Extracted material:
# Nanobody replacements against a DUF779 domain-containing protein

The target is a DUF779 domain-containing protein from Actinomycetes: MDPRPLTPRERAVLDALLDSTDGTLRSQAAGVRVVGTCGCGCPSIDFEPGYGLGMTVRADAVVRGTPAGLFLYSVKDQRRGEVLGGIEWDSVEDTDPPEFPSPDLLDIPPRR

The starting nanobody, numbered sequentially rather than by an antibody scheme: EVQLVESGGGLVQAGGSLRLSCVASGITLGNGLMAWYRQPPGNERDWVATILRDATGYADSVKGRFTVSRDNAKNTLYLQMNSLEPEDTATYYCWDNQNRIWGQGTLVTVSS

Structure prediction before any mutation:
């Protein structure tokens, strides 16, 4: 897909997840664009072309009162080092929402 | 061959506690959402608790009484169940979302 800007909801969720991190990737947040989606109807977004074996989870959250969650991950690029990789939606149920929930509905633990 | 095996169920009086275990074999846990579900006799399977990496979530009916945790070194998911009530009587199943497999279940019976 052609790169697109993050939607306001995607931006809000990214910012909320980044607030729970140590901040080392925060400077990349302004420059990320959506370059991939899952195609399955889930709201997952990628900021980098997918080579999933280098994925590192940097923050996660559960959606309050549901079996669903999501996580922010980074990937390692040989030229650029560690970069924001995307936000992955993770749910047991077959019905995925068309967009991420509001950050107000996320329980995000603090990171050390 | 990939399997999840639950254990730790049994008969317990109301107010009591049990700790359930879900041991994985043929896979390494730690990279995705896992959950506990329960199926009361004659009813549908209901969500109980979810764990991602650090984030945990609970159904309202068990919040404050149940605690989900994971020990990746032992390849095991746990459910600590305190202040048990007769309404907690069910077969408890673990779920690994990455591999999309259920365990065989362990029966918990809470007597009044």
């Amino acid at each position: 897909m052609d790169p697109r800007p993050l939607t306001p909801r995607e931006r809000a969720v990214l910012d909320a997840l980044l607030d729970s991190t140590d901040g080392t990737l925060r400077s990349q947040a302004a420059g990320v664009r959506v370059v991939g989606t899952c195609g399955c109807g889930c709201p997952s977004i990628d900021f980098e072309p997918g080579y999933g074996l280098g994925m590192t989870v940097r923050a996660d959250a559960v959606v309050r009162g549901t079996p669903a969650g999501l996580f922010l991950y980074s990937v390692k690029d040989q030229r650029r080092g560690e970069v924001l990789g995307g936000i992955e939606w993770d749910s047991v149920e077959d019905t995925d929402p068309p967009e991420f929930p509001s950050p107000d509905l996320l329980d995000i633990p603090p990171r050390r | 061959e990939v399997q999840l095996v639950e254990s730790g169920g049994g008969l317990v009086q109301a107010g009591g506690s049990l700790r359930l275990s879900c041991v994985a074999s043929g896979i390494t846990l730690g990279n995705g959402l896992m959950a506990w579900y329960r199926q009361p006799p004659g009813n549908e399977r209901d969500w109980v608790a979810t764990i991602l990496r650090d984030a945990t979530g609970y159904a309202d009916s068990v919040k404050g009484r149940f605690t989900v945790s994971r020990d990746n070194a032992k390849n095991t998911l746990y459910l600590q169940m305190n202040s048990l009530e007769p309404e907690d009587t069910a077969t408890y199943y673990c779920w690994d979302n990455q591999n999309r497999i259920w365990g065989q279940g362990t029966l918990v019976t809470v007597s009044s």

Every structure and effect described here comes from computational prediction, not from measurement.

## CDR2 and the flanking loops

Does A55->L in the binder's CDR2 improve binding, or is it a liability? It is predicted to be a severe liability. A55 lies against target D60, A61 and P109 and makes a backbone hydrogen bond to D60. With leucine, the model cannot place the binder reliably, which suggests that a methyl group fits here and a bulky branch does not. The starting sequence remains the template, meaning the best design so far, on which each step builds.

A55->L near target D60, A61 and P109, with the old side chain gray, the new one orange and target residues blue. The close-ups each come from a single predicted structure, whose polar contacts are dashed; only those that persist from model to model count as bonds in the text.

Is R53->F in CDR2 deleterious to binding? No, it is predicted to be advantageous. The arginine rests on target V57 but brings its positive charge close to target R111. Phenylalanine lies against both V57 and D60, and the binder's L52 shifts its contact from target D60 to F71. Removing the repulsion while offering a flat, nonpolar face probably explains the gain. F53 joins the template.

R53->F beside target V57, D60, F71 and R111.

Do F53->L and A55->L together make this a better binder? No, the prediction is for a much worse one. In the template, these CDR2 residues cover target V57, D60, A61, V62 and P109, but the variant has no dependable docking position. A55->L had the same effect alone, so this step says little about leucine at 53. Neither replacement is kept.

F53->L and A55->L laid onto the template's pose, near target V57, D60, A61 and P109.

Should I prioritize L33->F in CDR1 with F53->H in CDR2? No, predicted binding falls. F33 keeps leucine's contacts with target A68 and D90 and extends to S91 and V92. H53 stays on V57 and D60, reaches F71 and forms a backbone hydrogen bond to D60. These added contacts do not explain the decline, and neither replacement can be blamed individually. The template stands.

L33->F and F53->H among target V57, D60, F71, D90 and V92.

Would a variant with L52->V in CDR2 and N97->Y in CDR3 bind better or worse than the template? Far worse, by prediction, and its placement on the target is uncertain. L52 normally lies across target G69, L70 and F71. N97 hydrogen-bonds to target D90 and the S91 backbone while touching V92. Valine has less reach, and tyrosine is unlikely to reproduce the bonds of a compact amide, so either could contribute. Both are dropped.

To do: Repeat the listing. Keep each line precisely as shown.

Exercise solution:
# Nanobody replacements against a DUF779 domain-containing protein

The target is a DUF779 domain-containing protein from Actinomycetes: MDPRPLTPRERAVLDALLDSTDGTLRSQAAGVRVVGTCGCGCPSIDFEPGYGLGMTVRADAVVRGTPAGLFLYSVKDQRRGEVLGGIEWDSVEDTDPPEFPSPDLLDIPPRR

The starting nanobody, numbered sequentially rather than by an antibody scheme: EVQLVESGGGLVQAGGSLRLSCVASGITLGNGLMAWYRQPPGNERDWVATILRDATGYADSVKGRFTVSRDNAKNTLYLQMNSLEPEDTATYYCWDNQNRIWGQGTLVTVSS

Structure prediction before any mutation:
């Protein structure tokens, strides 16, 4: 897909997840664009072309009162080092929402 | 061959506690959402608790009484169940979302 800007909801969720991190990737947040989606109807977004074996989870959250969650991950690029990789939606149920929930509905633990 | 095996169920009086275990074999846990579900006799399977990496979530009916945790070194998911009530009587199943497999279940019976 052609790169697109993050939607306001995607931006809000990214910012909320980044607030729970140590901040080392925060400077990349302004420059990320959506370059991939899952195609399955889930709201997952990628900021980098997918080579999933280098994925590192940097923050996660559960959606309050549901079996669903999501996580922010980074990937390692040989030229650029560690970069924001995307936000992955993770749910047991077959019905995925068309967009991420509001950050107000996320329980995000603090990171050390 | 990939399997999840639950254990730790049994008969317990109301107010009591049990700790359930879900041991994985043929896979390494730690990279995705896992959950506990329960199926009361004659009813549908209901969500109980979810764990991602650090984030945990609970159904309202068990919040404050149940605690989900994971020990990746032992390849095991746990459910600590305190202040048990007769309404907690069910077969408890673990779920690994990455591999999309259920365990065989362990029966918990809470007597009044």
């Amino acid at each position: 897909m052609d790169p697109r800007p993050l939607t306001p909801r995607e931006r809000a969720v990214l910012d909320a997840l980044l607030d729970s991190t140590d901040g080392t990737l925060r400077s990349q947040a302004a420059g990320v664009r959506v370059v991939g989606t899952c195609g399955c109807g889930c709201p997952s977004i990628d900021f980098e072309p997918g080579y999933g074996l280098g994925m590192t989870v940097r923050a996660d959250a559960v959606v309050r009162g549901t079996p669903a969650g999501l996580f922010l991950y980074s990937v390692k690029d040989q030229r650029r080092g560690e970069v924001l990789g995307g936000i992955e939606w993770d749910s047991v149920e077959d019905t995925d929402p068309p967009e991420f929930p509001s950050p107000d509905l996320l329980d995000i633990p603090p990171r050390r | 061959e990939v399997q999840l095996v639950e254990s730790g169920g049994g008969l317990v009086q109301a107010g009591g506690s049990l700790r359930l275990s879900c041991v994985a074999s043929g896979i390494t846990l730690g990279n995705g959402l896992m959950a506990w579900y329960r199926q009361p006799p004659g009813n549908e399977r209901d969500w109980v608790a979810t764990i991602l990496r650090d984030a945990t979530g609970y159904a309202d009916s068990v919040k404050g009484r149940f605690t989900v945790s994971r020990d990746n070194a032992k390849n095991t998911l746990y459910l600590q169940m305190n202040s048990l009530e007769p309404e907690d009587t069910a077969t408890y199943y673990c779920w690994d979302n990455q591999n999309r497999i259920w365990g065989q279940g362990t029966l918990v019976t809470v007597s009044s």

Every structure and effect described here comes from computational prediction, not from measurement.

## CDR2 and the flanking loops

Does A55->L in the binder's CDR2 improve binding, or is it a liability? It is predicted to be a severe liability. A55 lies against target D60, A61 and P109 and makes a backbone hydrogen bond to D60. With leucine, the model cannot place the binder reliably, which suggests that a methyl group fits here and a bulky branch does not. The starting sequence remains the template, meaning the best design so far, on which each step builds.

A55->L near target D60, A61 and P109, with the old side chain gray, the new one orange and target residues blue. The close-ups each come from a single predicted structure, whose polar contacts are dashed; only those that persist from model to model count as bonds in the text.

Is R53->F in CDR2 deleterious to binding? No, it is predicted to be advantageous. The arginine rests on target V57 but brings its positive charge close to target R111. Phenylalanine lies against both V57 and D60, and the binder's L52 shifts its contact from target D60 to F71. Removing the repulsion while offering a flat, nonpolar face probably explains the gain. F53 joins the template.

R53->F beside target V57, D60, F71 and R111.

Do F53->L and A55->L together make this a better binder? No, the prediction is for a much worse one. In the template, these CDR2 residues cover target V57, D60, A61, V62 and P109, but the variant has no dependable docking position. A55->L had the same effect alone, so this step says little about leucine at 53. Neither replacement is kept.

F53->L and A55->L laid onto the template's pose, near target V57, D60, A61 and P109.

Should I prioritize L33->F in CDR1 with F53->H in CDR2? No, predicted binding falls. F33 keeps leucine's contacts with target A68 and D90 and extends to S91 and V92. H53 stays on V57 and D60, reaches F71 and forms a backbone hydrogen bond to D60. These added contacts do not explain the decline, and neither replacement can be blamed individually. The template stands.

L33->F and F53->H among target V57, D60, F71, D90 and V92.

Would a variant with L52->V in CDR2 and N97->Y in CDR3 bind better or worse than the template? Far worse, by prediction, and its placement on the target is uncertain. L52 normally lies across target G69, L70 and F71. N97 hydrogen-bonds to target D90 and the S91 backbone while touching V92. Valine has less reach, and tyrosine is unlikely to reproduce the bonds of a compact amide, so either could contribute. Both are dropped.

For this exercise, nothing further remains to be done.